With the commissioned playwrights encouraged to write about the collapse of ideologies in their own society, Ravenhill “originally thought he’d write about Thatcherism or Blairism, but found he kept coming back to 1989 and the fall of the wall as a really defining moment.” He subsequently shifted his interests to Berlin. The play emphasises the complexities of the German existence as a backdrop to Hanz and Franz’s experiences. Despite its unification for the past 20 years, Berliners remain attuned to the differences in their Eastern and Western culture. “There’s a tenor about how they behave and how they are, there’s a real difference. They were such profoundly different societies, living with a shared language, living right next door to each other, there’s nothing comparable in the English experience.”
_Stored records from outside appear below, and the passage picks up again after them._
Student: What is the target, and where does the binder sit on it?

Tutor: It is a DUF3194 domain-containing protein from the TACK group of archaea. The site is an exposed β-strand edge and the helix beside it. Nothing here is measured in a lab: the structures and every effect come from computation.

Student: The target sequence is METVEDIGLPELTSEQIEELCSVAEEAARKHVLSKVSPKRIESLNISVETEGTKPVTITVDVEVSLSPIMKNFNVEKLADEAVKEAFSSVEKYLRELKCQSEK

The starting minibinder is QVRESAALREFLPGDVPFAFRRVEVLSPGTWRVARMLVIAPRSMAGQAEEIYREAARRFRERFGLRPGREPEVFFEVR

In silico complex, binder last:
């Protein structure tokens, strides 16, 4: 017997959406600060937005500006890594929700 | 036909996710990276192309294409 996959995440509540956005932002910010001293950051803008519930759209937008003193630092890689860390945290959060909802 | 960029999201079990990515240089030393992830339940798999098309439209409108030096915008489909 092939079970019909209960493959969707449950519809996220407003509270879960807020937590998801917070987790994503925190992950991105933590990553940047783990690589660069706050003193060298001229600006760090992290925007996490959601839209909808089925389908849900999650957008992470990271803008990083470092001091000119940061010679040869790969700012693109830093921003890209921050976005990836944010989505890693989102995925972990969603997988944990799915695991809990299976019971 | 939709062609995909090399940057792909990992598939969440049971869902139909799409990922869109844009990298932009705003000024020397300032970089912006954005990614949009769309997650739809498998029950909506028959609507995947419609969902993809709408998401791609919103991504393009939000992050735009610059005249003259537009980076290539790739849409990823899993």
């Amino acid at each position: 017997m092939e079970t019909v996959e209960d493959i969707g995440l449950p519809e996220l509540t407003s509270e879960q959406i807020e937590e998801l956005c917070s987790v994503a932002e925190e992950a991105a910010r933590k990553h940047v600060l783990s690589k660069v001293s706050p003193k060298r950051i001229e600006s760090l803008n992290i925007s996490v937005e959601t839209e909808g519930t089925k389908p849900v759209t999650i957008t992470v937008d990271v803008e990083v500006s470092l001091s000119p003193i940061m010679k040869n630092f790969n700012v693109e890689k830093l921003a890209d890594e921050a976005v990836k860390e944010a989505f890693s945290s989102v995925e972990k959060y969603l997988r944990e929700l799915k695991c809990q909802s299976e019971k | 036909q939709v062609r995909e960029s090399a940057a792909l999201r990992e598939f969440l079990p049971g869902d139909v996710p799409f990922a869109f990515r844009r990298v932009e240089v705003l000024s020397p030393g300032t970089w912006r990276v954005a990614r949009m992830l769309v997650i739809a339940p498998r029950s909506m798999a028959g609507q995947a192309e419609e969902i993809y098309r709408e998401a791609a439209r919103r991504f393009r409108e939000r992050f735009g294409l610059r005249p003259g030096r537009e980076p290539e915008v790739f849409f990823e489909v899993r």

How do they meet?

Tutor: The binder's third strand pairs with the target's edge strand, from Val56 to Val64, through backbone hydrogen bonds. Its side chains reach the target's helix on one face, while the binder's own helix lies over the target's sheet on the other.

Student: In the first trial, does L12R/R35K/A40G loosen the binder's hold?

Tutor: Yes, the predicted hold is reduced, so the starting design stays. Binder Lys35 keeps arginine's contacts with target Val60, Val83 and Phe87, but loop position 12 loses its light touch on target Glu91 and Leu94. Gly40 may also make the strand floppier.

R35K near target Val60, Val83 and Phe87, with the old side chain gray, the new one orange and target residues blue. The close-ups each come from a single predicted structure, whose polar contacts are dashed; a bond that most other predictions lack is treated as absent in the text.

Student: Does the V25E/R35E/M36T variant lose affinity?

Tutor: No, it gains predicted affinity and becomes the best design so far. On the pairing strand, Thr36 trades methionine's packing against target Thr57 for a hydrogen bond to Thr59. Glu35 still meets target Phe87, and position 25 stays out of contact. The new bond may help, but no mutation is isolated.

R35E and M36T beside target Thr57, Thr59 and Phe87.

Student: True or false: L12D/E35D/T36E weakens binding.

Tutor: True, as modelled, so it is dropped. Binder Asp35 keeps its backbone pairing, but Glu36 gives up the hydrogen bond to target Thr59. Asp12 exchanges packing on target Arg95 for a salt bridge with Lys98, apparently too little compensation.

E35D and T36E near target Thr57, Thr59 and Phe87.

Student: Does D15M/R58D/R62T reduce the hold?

After completing his first draft in 2008 Ravenhill spent the latter half of the year conducting research into the experiences of Berliners of all ages before and after the fall of the wall, placing a real emphasis on authenticity to counteract the connotations of writing on another country — “Germans can tell whether someone’s an Ossi or a Wessi (an eastie or a westie)” and this is something which Ravenhill needed to explore. Similarly Gray hopes to match these revisions of the script with his own influences from German theatre. “Mark’s had to do quite a lot of research to really get inside the mindset and I hope there’s a way in the production of making it really visible.”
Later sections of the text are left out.